→ Activity: Return every line from the records below with the string "binding".

---------- Exercise data

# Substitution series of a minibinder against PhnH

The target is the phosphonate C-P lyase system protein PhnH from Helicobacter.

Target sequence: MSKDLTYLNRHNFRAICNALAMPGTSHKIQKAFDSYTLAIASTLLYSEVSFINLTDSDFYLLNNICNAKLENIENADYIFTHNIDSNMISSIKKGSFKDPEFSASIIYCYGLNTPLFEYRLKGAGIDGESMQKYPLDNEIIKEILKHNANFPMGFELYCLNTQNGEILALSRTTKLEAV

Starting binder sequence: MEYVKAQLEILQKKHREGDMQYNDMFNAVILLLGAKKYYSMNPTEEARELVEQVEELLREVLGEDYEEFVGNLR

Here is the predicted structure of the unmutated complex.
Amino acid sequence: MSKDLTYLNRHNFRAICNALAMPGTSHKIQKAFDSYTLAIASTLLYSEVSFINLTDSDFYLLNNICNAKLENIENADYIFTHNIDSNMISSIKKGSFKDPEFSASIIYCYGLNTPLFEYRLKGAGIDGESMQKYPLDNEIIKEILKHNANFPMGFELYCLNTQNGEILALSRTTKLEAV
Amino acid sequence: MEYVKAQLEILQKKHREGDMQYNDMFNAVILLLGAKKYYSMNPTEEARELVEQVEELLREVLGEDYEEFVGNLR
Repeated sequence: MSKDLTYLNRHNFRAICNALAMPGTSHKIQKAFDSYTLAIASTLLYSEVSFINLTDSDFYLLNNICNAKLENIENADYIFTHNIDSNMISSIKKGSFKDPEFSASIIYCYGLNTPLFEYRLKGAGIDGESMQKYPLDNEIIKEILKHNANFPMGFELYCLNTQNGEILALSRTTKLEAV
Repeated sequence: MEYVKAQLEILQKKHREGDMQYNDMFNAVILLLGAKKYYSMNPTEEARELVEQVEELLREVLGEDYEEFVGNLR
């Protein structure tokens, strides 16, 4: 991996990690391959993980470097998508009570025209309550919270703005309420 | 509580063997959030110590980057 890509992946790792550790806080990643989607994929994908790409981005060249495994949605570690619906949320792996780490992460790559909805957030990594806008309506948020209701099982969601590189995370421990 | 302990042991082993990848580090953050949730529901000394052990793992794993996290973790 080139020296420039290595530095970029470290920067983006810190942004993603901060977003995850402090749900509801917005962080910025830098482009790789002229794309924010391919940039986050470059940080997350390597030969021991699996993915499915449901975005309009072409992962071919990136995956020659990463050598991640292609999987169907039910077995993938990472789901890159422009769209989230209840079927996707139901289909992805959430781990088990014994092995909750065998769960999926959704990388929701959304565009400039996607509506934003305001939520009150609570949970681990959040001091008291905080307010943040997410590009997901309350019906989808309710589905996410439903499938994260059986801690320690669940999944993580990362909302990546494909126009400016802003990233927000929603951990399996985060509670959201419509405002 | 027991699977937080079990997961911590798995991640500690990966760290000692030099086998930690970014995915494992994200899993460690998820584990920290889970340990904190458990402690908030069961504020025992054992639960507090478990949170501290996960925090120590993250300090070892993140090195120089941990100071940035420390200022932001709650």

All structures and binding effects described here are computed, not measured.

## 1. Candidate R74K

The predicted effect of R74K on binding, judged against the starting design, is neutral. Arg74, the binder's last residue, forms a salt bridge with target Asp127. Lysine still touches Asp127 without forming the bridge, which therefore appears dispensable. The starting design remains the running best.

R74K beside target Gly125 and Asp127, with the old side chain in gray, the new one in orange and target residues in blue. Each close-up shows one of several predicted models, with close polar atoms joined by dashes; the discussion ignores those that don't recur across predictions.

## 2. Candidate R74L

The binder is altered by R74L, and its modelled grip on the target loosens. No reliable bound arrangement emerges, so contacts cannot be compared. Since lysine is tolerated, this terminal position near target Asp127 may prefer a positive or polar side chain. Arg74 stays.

--------------------

→ Answer section:
All structures and binding effects described here are computed, not measured.
The predicted effect of R74K on binding, judged against the starting design, is neutral. Arg74, the binder's last residue, forms a salt bridge with target Asp127. Lysine still touches Asp127 without forming the bridge, which therefore appears dispensable. The starting design remains the running best.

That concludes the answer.